Coinfection is the simultaneous infection of a host by multiple pathogen species and is commonplace in vertebrate hosts. As pathogen species can (in)directly interact within the host, coinfections are considered to be of particular importance in the ecology of wildlife diseases. In general, pathogens do not exert their effects in isolation; they act in conjunction with other parasites infecting the host. The subject of coinfection is increasingly recognized as a complex process that breaks down the one-pathogen/one-disease paradigm, altering pathologic and immunologic effects in the host, the severity and duration of disease, and ultimately transmission in ways that are different, and often greater, than would be expected from single infections. In this project, I test the hypothesis that directly-transmitted Mycoplasma (MG) will transmit more efficiently when interacting with common songbird copathogens (Plasmodium relictum (PR), a mosquito-transmitted protozoan, and Borrelia burgdorferi s.s. (BB), a tick-borne bacterium), with coinfections exacerbating MG disease and transmission. Furthermore, I anticipate characterizing aspects of MG adaptation to the coinfected ‘host environment’.

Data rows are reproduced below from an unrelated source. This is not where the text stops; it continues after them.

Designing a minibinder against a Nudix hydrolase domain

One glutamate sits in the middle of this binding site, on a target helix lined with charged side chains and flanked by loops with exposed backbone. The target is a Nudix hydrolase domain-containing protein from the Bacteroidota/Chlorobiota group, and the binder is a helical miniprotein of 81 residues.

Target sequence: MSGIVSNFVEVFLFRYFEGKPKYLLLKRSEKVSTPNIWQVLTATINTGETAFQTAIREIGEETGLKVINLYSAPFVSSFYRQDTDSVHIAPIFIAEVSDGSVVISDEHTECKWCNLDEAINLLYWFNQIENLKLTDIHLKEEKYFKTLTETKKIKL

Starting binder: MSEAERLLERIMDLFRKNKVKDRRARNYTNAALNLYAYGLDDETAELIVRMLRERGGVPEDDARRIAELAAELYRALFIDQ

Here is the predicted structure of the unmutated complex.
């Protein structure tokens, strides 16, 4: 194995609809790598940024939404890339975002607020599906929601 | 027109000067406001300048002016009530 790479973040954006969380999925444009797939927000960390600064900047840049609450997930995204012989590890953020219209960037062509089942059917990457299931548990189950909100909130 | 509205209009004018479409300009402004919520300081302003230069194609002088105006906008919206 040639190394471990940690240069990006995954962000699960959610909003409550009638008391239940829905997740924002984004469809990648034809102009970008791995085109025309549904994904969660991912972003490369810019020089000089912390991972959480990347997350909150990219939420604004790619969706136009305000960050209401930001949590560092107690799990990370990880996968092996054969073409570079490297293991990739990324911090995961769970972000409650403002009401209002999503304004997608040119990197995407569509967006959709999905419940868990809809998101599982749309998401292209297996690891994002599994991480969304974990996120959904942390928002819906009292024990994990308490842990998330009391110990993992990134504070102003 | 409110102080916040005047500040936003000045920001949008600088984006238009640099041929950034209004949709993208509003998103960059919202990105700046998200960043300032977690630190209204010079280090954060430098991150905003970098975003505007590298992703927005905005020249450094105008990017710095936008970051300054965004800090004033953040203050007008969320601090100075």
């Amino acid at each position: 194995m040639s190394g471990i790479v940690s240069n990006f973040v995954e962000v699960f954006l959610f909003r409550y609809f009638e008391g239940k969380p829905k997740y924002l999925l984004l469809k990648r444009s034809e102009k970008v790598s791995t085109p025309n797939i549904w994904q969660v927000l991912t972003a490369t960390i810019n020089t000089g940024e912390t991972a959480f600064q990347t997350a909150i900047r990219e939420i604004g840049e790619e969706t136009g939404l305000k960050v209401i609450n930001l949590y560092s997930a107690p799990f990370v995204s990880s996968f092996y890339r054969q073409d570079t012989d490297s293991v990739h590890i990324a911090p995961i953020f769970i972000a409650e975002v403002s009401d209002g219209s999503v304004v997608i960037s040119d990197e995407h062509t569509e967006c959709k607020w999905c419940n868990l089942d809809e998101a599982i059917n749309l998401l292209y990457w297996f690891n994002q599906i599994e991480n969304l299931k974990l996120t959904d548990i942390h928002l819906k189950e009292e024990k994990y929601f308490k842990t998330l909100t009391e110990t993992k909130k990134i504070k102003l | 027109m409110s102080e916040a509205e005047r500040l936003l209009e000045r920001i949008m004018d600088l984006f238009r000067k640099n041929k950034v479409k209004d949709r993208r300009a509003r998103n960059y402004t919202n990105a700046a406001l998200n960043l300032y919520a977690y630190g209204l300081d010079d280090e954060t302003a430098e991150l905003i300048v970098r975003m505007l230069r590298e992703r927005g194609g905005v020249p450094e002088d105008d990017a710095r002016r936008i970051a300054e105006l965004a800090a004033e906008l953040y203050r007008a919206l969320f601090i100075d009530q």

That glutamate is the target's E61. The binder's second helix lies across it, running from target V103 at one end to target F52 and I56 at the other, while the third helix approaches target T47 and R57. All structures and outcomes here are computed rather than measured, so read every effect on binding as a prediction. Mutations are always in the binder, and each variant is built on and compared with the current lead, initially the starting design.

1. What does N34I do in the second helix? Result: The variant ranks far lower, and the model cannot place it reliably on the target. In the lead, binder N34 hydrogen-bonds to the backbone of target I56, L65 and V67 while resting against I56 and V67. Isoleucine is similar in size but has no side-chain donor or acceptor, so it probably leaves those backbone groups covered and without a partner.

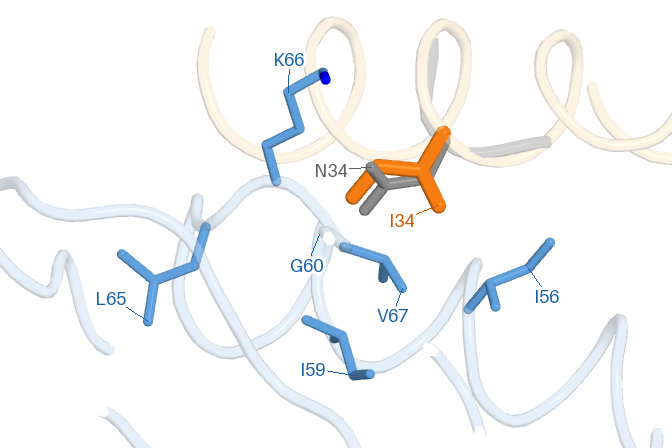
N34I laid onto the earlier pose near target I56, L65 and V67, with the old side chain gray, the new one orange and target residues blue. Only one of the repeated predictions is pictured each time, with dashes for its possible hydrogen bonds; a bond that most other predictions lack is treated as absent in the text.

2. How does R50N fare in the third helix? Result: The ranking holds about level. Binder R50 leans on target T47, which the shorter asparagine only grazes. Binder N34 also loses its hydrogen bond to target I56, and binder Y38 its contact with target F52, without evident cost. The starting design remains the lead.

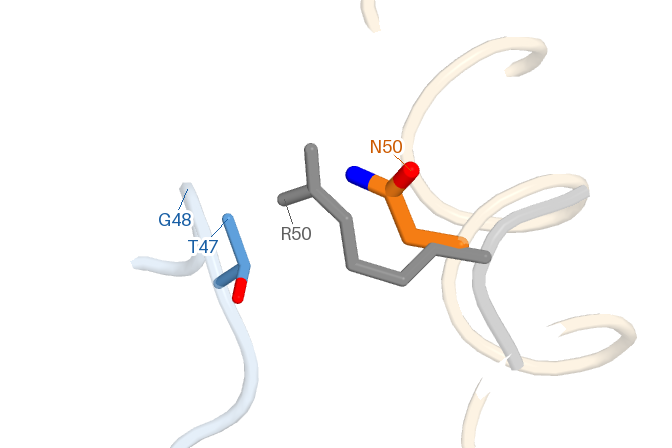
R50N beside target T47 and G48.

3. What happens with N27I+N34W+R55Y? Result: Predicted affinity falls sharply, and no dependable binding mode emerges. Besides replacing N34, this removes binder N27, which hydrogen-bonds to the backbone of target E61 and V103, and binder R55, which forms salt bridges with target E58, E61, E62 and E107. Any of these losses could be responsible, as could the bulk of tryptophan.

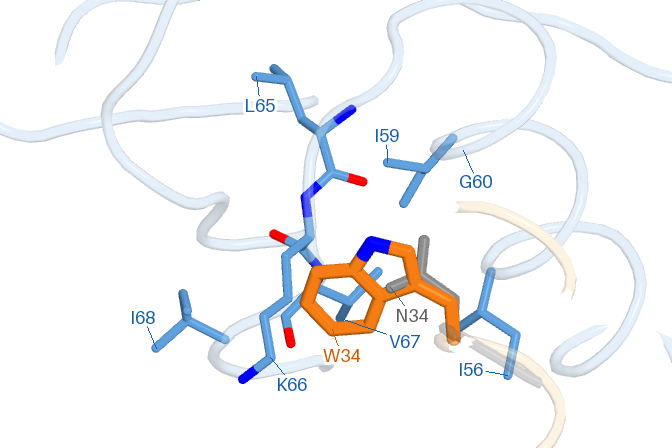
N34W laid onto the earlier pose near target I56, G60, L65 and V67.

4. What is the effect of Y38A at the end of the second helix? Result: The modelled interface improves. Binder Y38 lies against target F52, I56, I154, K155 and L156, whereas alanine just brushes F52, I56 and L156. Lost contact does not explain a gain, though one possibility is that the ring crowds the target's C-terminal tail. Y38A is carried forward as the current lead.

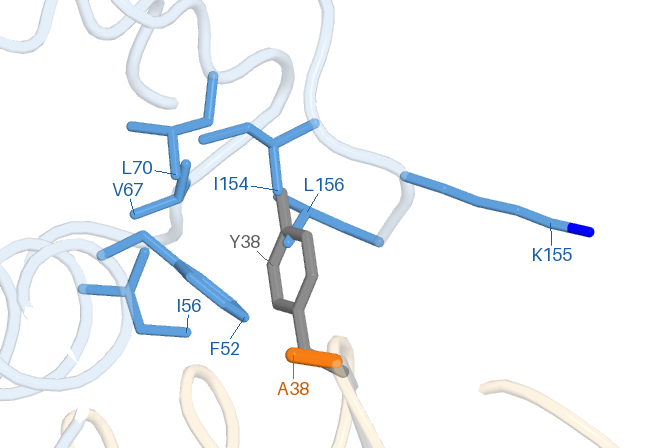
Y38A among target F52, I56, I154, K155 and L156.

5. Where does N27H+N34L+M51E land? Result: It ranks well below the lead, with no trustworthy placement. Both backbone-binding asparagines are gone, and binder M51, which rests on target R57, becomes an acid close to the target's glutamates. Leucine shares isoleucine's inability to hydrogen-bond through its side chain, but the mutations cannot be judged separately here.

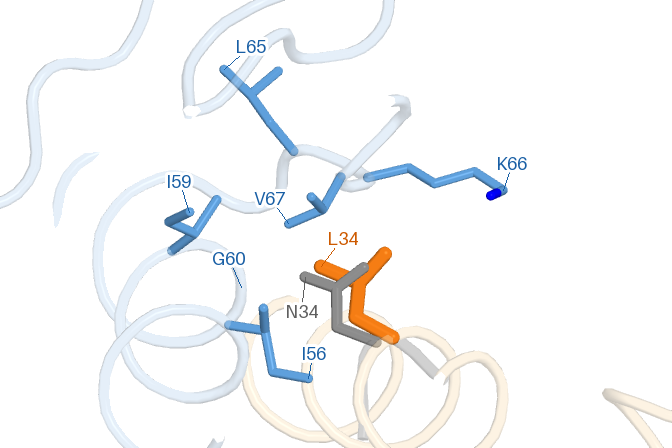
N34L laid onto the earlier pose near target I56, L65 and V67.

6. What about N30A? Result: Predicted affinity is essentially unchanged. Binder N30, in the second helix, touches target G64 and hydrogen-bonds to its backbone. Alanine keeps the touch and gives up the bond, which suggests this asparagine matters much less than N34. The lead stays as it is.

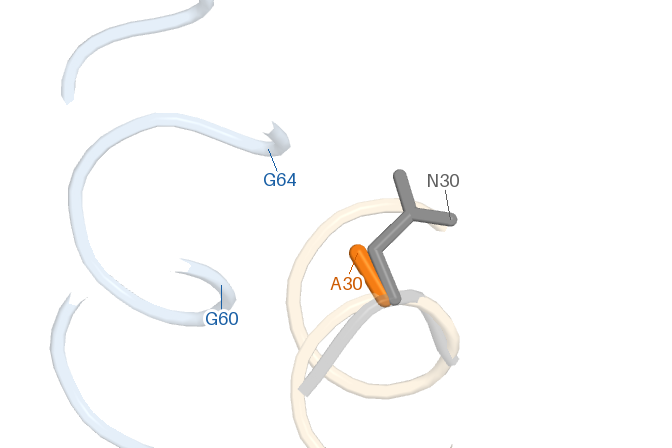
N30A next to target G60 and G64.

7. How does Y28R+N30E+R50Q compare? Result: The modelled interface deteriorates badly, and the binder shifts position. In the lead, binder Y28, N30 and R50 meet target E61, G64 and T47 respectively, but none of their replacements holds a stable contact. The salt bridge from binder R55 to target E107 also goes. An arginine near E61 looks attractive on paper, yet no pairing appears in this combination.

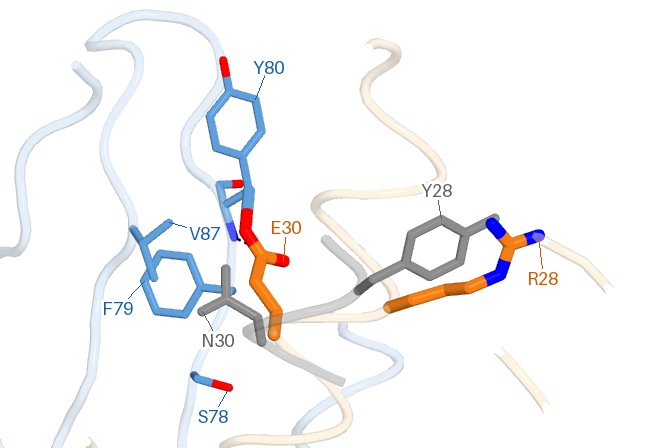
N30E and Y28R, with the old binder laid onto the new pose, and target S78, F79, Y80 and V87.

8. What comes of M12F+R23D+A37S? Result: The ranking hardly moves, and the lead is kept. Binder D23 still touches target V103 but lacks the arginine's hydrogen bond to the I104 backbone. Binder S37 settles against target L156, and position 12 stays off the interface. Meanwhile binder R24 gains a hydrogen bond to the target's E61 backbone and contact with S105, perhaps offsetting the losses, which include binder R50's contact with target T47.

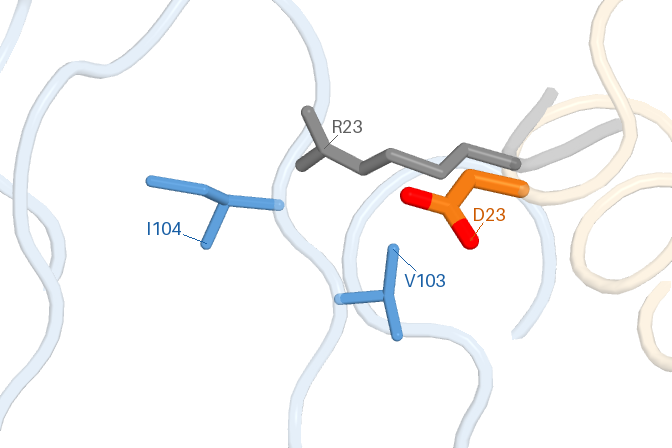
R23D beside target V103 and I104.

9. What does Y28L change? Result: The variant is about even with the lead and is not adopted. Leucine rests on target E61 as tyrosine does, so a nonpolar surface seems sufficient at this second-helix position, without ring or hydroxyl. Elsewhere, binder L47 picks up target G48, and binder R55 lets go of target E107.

The current COVID-19-crisis is providing ample evidence for pathogen evolution at rapid rates, fitness advantages allowing.
The objectives of this project - of which hypotheses have been tested within wild bird species - therefore are of high socio-economic value: understanding underlying processes of co-pathogen interactions on transmission dynamics is key to predict fitness landscapes favouring the one strain over the other, and therefore the population dynamics of both pathogen and host.